A recent report from WSJ: Wall Street Banks are lobbying against centralized clearing house for derivatives trading because $20 billion of revenue is at risk.
But without centralized clearing house, it means future government bailout is inevitable because society can not afford the melt down of the entire financial system.
From this example you can see anyone's wealth has to do with how the law is written. That centralized wealth I quoted above has a lot to do with US law and lobbying.

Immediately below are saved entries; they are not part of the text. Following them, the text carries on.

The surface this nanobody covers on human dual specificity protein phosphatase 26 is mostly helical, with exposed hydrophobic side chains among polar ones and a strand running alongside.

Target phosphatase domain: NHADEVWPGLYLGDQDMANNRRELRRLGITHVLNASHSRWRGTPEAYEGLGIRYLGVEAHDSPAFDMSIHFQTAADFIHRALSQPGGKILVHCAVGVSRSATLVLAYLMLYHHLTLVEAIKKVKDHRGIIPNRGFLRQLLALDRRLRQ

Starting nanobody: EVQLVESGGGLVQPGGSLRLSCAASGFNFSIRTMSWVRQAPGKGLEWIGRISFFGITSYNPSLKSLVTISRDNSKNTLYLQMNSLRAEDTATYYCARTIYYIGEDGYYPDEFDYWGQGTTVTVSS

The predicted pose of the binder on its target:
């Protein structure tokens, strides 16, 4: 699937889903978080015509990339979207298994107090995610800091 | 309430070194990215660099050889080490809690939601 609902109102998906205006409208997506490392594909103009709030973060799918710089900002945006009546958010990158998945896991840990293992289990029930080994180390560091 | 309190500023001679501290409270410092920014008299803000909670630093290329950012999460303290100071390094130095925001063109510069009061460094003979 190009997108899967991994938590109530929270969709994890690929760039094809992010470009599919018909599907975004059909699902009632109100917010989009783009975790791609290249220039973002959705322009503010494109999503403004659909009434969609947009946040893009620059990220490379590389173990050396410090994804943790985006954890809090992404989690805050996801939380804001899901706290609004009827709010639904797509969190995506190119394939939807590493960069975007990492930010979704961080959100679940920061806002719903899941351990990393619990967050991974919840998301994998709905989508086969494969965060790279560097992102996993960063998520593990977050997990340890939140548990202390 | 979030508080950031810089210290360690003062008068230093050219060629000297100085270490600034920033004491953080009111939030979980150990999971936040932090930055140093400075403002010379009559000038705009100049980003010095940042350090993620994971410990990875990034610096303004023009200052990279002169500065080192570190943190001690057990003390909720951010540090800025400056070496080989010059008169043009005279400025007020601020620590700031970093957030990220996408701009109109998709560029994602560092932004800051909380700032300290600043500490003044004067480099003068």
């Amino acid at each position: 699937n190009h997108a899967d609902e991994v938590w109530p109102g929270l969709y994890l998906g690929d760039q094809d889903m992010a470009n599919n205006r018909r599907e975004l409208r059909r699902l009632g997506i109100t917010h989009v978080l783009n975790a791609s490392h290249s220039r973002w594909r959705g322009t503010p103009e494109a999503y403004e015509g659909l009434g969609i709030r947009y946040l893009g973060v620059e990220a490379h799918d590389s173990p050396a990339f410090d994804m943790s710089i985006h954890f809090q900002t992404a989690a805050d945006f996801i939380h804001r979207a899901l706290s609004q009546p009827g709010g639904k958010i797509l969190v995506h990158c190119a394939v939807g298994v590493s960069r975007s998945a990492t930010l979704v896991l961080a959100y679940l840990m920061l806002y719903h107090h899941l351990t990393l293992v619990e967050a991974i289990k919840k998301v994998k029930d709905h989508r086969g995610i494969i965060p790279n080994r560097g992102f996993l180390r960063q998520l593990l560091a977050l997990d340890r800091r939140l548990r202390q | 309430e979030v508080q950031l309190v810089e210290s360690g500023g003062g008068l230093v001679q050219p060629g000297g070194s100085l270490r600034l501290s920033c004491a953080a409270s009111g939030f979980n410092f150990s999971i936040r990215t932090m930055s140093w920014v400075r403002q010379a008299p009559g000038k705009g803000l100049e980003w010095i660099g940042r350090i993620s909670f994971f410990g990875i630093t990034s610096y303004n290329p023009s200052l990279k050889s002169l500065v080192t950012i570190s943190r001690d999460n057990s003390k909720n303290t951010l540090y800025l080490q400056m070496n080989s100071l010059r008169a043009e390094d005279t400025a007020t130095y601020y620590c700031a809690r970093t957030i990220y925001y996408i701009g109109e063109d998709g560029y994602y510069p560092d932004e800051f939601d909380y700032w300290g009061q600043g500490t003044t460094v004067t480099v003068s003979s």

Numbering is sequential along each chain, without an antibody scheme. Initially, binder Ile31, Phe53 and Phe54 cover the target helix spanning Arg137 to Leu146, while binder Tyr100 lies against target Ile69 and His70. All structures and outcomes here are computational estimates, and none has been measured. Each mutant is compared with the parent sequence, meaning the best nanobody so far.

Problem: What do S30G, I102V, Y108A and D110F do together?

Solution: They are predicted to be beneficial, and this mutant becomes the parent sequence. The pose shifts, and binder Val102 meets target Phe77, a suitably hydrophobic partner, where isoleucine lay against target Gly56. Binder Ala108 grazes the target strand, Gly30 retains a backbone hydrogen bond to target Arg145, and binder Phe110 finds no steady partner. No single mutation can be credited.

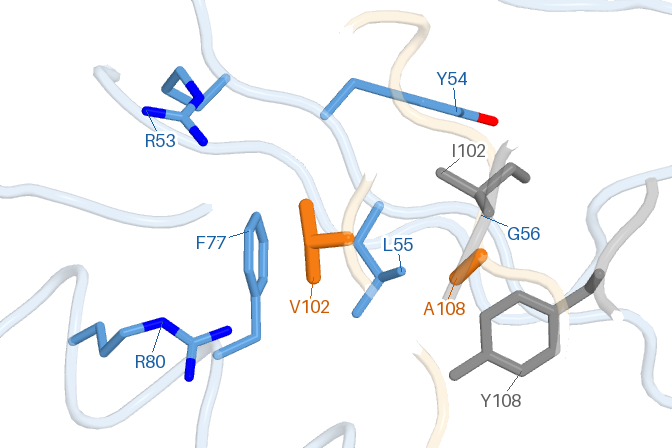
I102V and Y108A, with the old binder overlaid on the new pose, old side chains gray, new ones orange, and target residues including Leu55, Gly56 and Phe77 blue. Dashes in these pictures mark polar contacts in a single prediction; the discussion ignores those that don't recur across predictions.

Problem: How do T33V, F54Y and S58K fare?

I think when considering tax policy we need to factor in these facts. The bottom 80% who owns only 15% of all assets obviously don't have the resources to do much lobbying.
Thursday, April 08, 2010
I am not saying statistical inference is useless. As I said in my first post, for life insurance and the risk of a claim due to death is predictable. In fact if you have a large enough risk pool, the projection can be accurate to an impressive degree. On the other hand, the risk of mortgage default is a very different animal. With the benefit of hindsight I understand today that it has to do with trillions of easy credit flowing into this country, with China and Japan together lending us more than 1.6 trillion. The potent power of low interest rate created the asset bubble and the bust that follows. As you can see this is an external variable that keeps accumulating (by just look at the trade deficit). But AIG keeps selling Credit Default Swap (CDS) as if it is a life insurance to insure mortgage default, to the degree that without 80 billion of government bailout, it means chain bankruptcy of financial institutions all over the world and the Great Depression 2.0. I don't want to elaborate on the relationship between Great Depression 1.0 and World War 2 as I am not an expert, but you understand the scare. So let me conclude by answering to the question "Can you really measure and model risk?". My thought is that it depends on what kind of risk you are talking about. You need to use a common sense judgement before you apply the state-of-the-art software. And you need to have a sufficient understanding of the boom and bust nature of economic history. And when someone pretend to be able to model things that can't be on a sound scientific footing, you should be able to call their bluff and air your skepticism. It is healthy for quants to air their skepticism. You are helping the society by demystifying the quants.
Monday, April 05, 2010
Wrong forecast gives a false sense of security. You can safely argue that none of the Lehman, AIG, and Bear Stern modelers forecasted the coming tsunami in 2007. Not even the Fed foresees the damage a nationally depreciating housing price can do to the world economy. The fact that world governments resort to fire fighting by printing money - 1.4 trillion in the US alone - speaks volumes to the failure of forecasting. That is why Mr King is advocating improving robustness of the infrastructure, and funding the fire fighting capacity. The true lesson from this financial crisis is that financial modelers are very ignorant about economic history, and determined to stay that way, while layman put too much trust in these "quants". Don't be fooled by people claiming to have an equation that can forecast a society's behavior. Issac Newton said he can not, and so you should be skeptical. Your skepticism will make the financial market healthier - you become part of the robust system.
Thursday, April 01, 2010
If you are talking about Life Insurance and the risk of death, more than one hundred years of experience has proven that, short of a war or pandemic, mortality is predictable. Law of large number will reduce the variability and you can model to a degree of confidence. If you are talking about probability of default on debt, then you are talking about modeling people's behavior that will be driven by incentives and the performance of the entire economy, which as many under currents. Everyone probably still have the credit crisis and financial panic of 2008 in mind. One of the source of the panic is that financial engineers assume mortgage default rate will behave about the same as the past 10 years, and priced the CDO/ CDS accordingly. When law of large number does not stabilize the default rate and it becomes clear that trillions of derivative assets are priced on wrong assumptions, the run starts. The disaster was a magnificent view. You put your trust on the model you don't fully understand at your own peril. And some short sellers are wise enough to profit handsomely on it. The lesson I learned is that I should examine the assumptions modelers use carefully, before embracing "financial weapon of mass destruction" (Buffett) as a panacea to reduce funding cost.